§ **Brief**
Find the line with "## 6. Glu19Val and Glu26Met" in the entries below, then output every line from it down to the line with "## 8. Glu19Ser and Phe39Met", exactly and with no pictures.

** Supplied data follows **

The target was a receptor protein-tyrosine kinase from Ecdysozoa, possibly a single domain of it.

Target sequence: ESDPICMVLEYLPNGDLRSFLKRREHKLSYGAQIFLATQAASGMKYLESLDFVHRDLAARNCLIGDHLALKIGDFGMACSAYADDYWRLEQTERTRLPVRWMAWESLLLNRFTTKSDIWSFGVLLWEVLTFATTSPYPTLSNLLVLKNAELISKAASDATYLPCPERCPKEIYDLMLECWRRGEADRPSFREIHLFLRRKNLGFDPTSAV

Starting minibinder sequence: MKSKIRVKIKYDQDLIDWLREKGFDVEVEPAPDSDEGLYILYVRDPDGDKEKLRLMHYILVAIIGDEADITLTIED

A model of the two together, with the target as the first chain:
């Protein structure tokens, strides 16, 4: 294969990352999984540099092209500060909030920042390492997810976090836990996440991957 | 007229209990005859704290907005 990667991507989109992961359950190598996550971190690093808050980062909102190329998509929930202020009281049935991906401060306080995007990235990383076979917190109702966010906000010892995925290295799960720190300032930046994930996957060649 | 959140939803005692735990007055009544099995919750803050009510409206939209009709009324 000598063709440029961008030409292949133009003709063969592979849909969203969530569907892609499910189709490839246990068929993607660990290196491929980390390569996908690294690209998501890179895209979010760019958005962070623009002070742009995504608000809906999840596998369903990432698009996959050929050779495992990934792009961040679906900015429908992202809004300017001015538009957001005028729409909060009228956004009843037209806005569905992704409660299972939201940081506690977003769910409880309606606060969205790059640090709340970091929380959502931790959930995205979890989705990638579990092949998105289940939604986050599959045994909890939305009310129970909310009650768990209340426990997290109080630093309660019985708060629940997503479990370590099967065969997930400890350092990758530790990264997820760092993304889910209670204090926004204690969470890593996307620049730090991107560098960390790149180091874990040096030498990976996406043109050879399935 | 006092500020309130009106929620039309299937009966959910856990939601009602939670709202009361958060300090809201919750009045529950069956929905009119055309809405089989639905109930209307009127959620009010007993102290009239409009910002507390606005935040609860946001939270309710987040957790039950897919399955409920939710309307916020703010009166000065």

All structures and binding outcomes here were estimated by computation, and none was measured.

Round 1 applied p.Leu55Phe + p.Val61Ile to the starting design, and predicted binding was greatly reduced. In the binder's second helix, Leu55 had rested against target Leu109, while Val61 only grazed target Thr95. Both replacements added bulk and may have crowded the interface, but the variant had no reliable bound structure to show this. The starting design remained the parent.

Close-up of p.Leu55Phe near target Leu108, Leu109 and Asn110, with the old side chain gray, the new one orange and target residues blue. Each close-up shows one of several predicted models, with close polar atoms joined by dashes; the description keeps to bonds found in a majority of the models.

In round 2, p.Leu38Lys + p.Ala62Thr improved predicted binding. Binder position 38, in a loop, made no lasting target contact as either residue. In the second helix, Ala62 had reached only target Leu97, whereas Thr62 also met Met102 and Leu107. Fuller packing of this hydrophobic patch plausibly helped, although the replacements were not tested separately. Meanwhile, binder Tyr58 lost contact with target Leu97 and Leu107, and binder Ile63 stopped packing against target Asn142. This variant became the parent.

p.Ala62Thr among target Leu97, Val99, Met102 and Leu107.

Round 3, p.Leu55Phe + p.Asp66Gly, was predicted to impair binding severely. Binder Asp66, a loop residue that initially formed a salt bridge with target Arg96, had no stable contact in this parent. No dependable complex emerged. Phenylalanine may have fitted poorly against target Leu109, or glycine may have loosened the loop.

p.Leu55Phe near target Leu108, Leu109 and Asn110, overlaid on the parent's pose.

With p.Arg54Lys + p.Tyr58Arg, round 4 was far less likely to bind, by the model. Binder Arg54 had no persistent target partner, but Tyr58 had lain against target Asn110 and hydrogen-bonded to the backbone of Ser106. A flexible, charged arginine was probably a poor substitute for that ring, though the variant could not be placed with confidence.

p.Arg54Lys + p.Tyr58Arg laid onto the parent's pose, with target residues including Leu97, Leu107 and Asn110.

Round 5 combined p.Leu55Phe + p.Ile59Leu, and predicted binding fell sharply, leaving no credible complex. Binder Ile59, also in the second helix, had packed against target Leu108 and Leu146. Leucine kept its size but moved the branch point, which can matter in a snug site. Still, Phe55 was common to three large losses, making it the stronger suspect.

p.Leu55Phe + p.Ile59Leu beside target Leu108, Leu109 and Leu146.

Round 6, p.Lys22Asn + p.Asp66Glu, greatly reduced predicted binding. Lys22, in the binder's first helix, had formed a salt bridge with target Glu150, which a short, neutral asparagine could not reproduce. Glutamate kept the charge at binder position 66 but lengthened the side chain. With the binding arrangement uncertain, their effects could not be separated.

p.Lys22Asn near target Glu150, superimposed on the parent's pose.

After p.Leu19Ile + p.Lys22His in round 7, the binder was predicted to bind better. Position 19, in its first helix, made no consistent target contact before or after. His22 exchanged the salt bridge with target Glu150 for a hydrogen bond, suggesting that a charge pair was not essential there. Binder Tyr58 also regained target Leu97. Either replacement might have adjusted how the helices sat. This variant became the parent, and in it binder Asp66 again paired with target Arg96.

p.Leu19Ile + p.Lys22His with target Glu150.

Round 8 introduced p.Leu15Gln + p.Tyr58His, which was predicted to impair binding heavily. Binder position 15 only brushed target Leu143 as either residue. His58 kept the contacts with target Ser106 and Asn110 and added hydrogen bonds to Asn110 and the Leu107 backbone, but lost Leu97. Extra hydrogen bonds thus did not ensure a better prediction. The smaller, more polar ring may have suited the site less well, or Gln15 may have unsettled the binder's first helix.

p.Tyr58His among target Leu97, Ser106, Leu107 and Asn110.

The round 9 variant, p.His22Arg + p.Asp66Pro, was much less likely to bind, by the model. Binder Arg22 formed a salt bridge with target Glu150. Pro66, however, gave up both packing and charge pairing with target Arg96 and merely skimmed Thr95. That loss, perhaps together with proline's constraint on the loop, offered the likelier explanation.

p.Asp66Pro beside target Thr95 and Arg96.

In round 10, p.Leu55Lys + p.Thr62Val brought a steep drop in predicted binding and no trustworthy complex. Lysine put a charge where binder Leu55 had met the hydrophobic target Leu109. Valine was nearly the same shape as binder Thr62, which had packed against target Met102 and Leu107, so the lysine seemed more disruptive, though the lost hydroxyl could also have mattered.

** End of Supplied data **
** Supplied data follows **

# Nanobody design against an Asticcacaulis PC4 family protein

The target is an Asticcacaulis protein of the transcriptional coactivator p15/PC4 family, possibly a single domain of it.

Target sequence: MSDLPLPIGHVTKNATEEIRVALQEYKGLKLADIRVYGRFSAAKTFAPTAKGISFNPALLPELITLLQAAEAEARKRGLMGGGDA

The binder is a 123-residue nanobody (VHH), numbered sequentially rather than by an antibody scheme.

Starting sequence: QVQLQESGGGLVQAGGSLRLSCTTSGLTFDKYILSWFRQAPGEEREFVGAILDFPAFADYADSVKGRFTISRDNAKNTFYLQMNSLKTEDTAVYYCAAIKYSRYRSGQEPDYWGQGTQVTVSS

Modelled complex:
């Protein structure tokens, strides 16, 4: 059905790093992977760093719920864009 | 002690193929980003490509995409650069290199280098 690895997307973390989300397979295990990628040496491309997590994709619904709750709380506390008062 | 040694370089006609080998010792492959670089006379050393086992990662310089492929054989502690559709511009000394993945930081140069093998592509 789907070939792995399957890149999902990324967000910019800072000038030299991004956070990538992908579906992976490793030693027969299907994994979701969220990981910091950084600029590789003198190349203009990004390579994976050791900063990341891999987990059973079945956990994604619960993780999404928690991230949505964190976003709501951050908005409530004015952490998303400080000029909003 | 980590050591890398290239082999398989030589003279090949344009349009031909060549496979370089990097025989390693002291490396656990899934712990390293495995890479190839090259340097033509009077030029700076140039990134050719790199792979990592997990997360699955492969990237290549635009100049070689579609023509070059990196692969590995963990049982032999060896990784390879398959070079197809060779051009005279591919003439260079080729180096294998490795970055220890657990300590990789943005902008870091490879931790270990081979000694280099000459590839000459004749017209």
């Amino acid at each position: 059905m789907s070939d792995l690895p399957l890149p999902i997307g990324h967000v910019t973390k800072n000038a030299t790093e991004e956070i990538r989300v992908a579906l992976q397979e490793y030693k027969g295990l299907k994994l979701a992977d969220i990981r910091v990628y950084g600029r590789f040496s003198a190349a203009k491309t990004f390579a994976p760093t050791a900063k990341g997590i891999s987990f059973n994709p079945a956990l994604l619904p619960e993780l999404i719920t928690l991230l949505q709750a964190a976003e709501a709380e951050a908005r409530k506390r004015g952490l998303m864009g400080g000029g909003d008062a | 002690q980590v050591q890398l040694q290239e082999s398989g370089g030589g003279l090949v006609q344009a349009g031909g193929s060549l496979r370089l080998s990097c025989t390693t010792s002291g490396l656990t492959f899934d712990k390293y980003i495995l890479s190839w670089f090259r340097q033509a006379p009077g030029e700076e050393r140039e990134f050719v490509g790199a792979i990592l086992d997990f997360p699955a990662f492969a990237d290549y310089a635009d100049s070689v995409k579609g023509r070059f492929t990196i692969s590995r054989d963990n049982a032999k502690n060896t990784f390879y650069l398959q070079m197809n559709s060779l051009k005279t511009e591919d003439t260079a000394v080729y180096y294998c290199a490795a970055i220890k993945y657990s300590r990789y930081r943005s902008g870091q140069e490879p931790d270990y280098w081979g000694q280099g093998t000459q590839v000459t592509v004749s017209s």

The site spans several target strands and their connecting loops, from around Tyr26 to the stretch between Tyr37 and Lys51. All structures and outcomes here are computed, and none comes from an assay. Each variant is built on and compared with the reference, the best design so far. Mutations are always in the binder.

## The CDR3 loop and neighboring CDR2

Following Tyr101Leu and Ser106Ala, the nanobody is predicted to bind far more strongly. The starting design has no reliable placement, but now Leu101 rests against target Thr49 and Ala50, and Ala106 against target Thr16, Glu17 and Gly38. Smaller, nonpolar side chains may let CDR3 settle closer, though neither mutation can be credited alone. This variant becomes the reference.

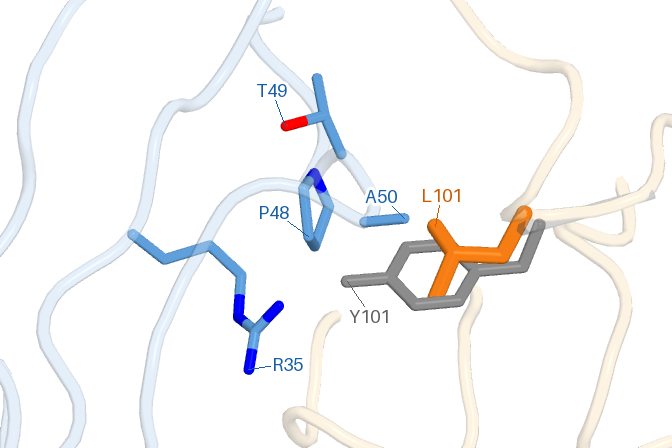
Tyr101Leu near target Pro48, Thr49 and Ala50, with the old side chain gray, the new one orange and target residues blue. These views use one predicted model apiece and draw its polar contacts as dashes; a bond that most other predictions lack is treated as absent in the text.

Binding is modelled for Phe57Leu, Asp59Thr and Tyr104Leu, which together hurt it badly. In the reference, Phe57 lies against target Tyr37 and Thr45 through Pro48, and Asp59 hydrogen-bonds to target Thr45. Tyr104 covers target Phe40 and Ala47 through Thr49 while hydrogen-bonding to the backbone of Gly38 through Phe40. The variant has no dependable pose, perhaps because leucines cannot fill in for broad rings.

** End of Supplied data **
** Supplied data follows **

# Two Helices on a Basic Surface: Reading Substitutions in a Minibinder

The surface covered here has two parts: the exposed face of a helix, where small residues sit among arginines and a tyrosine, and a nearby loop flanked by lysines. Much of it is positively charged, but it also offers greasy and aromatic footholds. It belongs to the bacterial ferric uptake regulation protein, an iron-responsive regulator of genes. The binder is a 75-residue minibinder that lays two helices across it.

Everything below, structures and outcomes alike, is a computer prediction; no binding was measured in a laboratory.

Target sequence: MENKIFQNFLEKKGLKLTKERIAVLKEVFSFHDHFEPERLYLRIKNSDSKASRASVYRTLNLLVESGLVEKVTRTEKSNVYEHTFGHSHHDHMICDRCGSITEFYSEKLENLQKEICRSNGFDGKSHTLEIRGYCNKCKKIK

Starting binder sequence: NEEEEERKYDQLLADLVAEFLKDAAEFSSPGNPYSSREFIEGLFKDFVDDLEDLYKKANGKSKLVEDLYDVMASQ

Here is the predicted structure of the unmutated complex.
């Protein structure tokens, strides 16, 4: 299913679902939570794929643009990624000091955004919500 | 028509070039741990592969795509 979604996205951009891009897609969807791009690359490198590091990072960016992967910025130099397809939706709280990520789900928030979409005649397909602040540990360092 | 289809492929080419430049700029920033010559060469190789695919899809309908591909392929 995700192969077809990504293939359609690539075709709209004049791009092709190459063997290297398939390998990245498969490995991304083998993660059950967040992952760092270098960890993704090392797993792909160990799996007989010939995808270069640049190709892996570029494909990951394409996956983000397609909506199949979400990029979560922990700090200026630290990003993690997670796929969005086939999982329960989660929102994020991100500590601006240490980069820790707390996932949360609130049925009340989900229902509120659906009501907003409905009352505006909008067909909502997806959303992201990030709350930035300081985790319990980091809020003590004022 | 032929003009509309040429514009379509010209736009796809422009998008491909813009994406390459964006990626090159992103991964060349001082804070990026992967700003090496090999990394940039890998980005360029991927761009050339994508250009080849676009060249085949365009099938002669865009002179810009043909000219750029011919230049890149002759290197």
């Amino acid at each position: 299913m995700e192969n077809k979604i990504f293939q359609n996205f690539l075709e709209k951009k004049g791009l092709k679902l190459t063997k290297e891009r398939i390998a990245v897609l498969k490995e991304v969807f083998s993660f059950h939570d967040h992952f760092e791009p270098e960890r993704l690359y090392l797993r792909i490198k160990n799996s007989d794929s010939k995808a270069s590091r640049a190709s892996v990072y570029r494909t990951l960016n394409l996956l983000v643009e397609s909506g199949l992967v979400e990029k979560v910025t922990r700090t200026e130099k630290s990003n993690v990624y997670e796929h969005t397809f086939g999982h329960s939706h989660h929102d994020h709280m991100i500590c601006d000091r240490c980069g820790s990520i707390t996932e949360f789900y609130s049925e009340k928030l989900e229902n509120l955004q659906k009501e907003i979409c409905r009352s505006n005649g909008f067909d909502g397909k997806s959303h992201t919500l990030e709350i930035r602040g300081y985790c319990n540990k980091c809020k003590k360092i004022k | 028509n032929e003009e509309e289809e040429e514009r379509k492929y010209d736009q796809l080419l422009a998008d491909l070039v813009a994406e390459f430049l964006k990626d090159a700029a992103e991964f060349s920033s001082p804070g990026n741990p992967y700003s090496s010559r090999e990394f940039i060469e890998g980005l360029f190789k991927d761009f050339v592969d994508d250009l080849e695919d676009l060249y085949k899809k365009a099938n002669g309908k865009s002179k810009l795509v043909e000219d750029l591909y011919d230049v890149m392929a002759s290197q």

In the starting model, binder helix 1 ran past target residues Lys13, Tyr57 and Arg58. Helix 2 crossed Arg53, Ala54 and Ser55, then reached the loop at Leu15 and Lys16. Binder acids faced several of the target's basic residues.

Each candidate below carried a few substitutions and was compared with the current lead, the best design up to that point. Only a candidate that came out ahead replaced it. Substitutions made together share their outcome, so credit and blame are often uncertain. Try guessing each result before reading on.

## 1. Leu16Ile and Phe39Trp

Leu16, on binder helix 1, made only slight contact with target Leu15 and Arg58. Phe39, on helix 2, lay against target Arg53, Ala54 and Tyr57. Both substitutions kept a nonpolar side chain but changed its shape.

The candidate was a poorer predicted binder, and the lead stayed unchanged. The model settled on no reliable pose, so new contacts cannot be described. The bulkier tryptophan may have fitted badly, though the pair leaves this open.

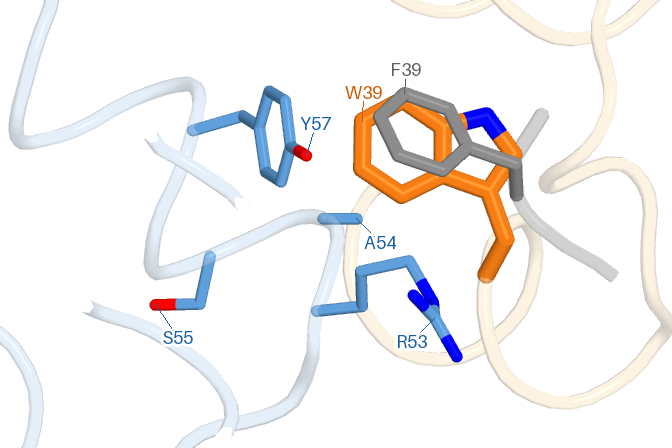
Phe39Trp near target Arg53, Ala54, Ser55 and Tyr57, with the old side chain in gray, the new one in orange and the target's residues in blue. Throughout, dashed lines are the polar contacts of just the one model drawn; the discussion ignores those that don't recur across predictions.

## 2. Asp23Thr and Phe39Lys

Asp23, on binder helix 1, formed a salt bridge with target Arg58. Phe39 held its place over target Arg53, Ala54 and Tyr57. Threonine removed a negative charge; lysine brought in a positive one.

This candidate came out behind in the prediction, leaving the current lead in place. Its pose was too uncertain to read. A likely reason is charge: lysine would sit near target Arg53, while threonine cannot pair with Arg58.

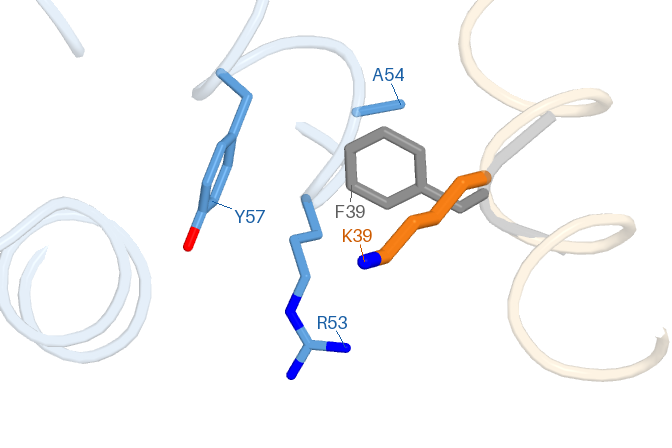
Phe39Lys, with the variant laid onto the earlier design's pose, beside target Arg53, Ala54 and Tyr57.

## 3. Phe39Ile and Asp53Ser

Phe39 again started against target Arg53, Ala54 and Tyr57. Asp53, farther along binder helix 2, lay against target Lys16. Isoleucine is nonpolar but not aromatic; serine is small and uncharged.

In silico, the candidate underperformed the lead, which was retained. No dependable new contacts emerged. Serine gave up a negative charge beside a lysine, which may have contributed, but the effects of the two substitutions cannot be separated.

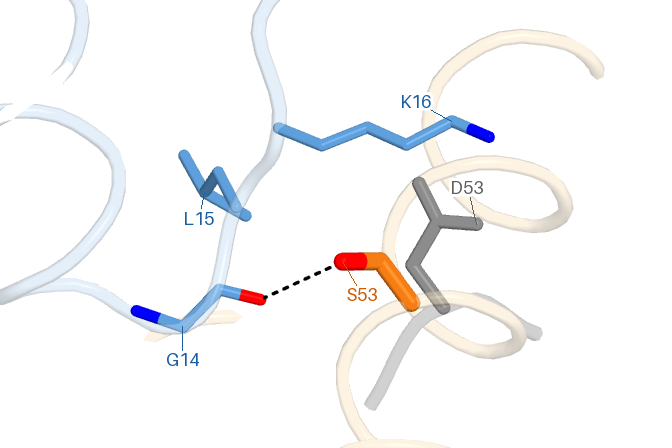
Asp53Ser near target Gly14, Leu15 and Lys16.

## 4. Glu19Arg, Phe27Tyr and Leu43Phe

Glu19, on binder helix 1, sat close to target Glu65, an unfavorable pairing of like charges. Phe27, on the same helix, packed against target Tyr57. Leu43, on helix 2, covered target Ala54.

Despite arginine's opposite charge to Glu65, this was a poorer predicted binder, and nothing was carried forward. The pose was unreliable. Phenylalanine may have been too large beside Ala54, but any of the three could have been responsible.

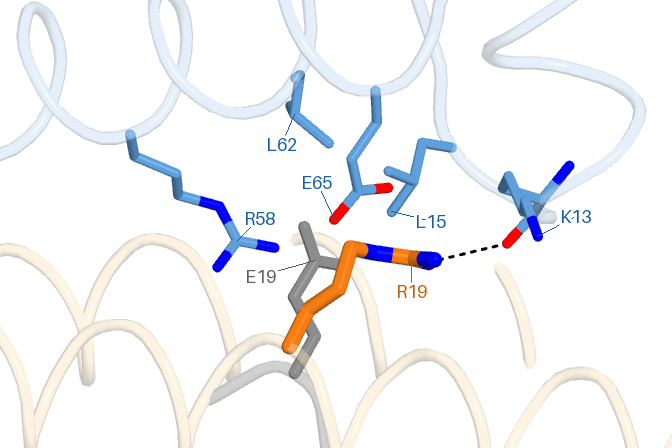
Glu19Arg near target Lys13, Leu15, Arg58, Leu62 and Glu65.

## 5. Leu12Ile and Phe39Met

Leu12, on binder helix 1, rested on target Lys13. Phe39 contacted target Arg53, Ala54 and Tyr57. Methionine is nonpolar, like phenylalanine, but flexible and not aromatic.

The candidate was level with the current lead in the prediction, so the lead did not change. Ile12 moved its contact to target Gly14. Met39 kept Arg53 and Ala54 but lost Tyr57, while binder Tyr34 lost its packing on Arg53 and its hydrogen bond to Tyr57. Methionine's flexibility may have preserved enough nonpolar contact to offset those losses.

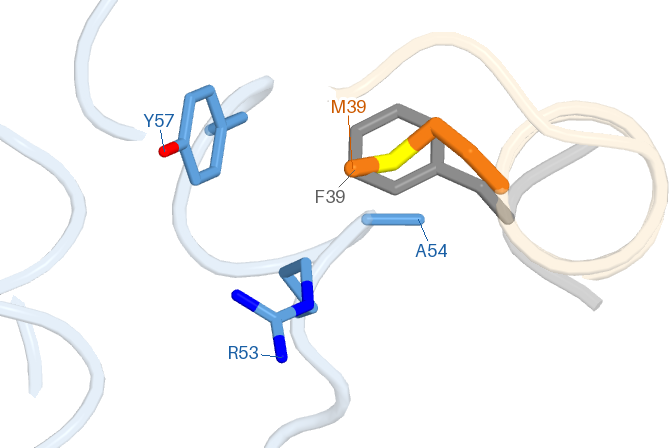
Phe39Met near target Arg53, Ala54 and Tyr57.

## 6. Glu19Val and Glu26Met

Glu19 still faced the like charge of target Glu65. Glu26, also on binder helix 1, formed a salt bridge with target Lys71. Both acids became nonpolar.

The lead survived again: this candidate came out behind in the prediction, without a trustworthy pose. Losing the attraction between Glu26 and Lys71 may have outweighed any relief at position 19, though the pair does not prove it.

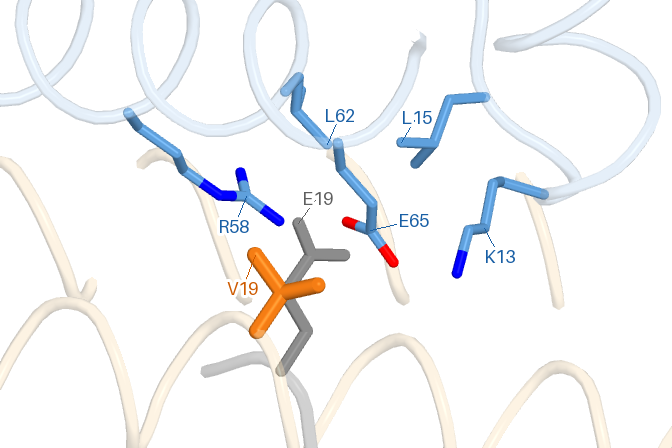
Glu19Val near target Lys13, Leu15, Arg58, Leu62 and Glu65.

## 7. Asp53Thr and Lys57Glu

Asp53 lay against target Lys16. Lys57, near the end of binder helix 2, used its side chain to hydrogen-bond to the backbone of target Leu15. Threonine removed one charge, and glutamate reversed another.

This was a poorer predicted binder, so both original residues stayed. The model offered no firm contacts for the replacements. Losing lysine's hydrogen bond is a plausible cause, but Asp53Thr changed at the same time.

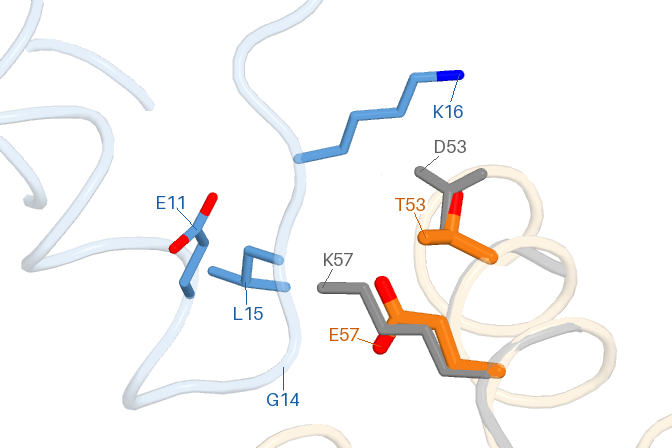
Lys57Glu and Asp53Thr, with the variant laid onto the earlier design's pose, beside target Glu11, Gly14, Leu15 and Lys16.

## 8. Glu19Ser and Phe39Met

** End of Supplied data **

§ **Response box**
## 6. Glu19Val and Glu26Met

Glu19 still faced the like charge of target Glu65. Glu26, also on binder helix 1, formed a salt bridge with target Lys71. Both acids became nonpolar.

The lead survived again: this candidate came out behind in the prediction, without a trustworthy pose. Losing the attraction between Glu26 and Lys71 may have outweighed any relief at position 19, though the pair does not prove it.

Glu19Val near target Lys13, Leu15, Arg58, Leu62 and Glu65.

## 7. Asp53Thr and Lys57Glu

Asp53 lay against target Lys16. Lys57, near the end of binder helix 2, used its side chain to hydrogen-bond to the backbone of target Leu15. Threonine removed one charge, and glutamate reversed another.

This was a poorer predicted binder, so both original residues stayed. The model offered no firm contacts for the replacements. Losing lysine's hydrogen bond is a plausible cause, but Asp53Thr changed at the same time.

Lys57Glu and Asp53Thr, with the variant laid onto the earlier design's pose, beside target Glu11, Gly14, Leu15 and Lys16.

## 8. Glu19Ser and Phe39Met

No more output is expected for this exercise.